(Collected data)
BEGIN

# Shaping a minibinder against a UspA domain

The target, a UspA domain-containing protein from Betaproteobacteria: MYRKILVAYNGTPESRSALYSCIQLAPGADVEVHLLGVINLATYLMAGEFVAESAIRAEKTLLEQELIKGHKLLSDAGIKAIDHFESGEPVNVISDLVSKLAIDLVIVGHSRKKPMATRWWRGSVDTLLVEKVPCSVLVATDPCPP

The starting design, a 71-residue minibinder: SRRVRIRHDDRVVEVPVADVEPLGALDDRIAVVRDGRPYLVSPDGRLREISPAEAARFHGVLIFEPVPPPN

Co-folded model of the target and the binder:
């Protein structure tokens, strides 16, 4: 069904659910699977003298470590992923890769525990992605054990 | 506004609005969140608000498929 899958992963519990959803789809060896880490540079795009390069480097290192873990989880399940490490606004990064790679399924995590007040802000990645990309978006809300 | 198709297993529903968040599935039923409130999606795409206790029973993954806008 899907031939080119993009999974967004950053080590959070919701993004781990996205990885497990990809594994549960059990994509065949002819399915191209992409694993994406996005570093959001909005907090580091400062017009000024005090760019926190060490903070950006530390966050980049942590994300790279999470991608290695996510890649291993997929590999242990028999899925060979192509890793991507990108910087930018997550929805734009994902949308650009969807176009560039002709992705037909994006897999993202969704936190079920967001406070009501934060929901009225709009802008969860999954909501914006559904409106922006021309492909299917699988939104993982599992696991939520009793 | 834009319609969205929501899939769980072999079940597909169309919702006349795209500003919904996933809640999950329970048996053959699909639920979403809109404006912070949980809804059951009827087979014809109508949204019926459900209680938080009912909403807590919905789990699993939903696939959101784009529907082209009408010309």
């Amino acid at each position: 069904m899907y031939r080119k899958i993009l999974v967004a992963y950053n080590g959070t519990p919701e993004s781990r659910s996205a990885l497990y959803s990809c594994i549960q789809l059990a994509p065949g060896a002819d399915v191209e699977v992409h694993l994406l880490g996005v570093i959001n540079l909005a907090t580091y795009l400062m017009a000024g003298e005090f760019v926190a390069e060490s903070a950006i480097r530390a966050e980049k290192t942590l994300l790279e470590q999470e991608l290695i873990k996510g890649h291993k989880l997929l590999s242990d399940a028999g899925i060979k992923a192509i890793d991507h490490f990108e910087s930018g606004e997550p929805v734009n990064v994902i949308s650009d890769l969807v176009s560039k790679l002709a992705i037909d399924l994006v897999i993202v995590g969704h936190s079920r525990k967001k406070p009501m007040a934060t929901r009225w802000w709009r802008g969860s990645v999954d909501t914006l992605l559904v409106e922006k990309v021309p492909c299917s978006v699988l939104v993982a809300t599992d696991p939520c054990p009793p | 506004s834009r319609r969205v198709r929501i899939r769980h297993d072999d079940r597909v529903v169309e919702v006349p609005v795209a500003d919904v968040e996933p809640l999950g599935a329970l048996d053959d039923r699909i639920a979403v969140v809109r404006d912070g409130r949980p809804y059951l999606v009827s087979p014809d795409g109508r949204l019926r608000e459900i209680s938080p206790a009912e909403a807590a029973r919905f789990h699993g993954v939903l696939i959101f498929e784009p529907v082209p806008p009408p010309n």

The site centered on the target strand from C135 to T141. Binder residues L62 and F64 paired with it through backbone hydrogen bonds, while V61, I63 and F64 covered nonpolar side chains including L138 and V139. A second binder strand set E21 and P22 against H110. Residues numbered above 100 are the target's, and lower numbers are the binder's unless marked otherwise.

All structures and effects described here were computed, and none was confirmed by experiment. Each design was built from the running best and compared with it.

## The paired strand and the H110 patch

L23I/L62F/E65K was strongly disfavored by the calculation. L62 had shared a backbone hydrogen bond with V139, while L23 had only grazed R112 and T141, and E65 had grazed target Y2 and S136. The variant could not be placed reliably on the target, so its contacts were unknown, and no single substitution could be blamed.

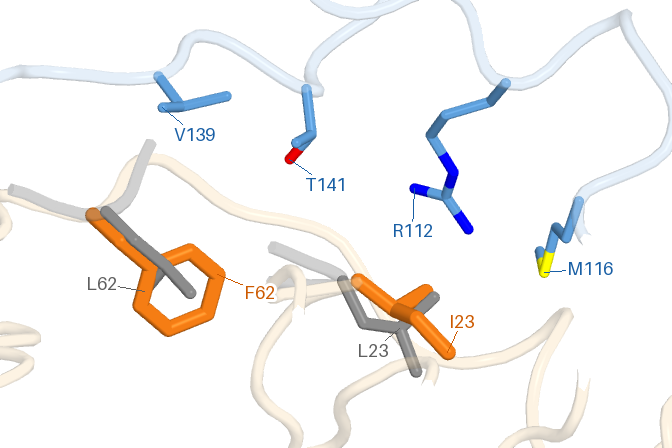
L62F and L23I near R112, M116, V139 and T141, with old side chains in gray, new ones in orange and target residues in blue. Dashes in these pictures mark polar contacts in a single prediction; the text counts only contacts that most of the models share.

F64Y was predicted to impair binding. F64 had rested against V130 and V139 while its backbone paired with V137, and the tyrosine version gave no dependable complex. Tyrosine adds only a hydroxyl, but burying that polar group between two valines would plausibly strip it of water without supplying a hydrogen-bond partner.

END

Write out word for word only the lines from the start of the entries down to the line with "Co-folded model of", please, including both ends.

# Shaping a minibinder against a UspA domain

The target, a UspA domain-containing protein from Betaproteobacteria: MYRKILVAYNGTPESRSALYSCIQLAPGADVEVHLLGVINLATYLMAGEFVAESAIRAEKTLLEQELIKGHKLLSDAGIKAIDHFESGEPVNVISDLVSKLAIDLVIVGHSRKKPMATRWWRGSVDTLLVEKVPCSVLVATDPCPP

The starting design, a 71-residue minibinder: SRRVRIRHDDRVVEVPVADVEPLGALDDRIAVVRDGRPYLVSPDGRLREISPAEAARFHGVLIFEPVPPPN

Co-folded model of the target and the binder:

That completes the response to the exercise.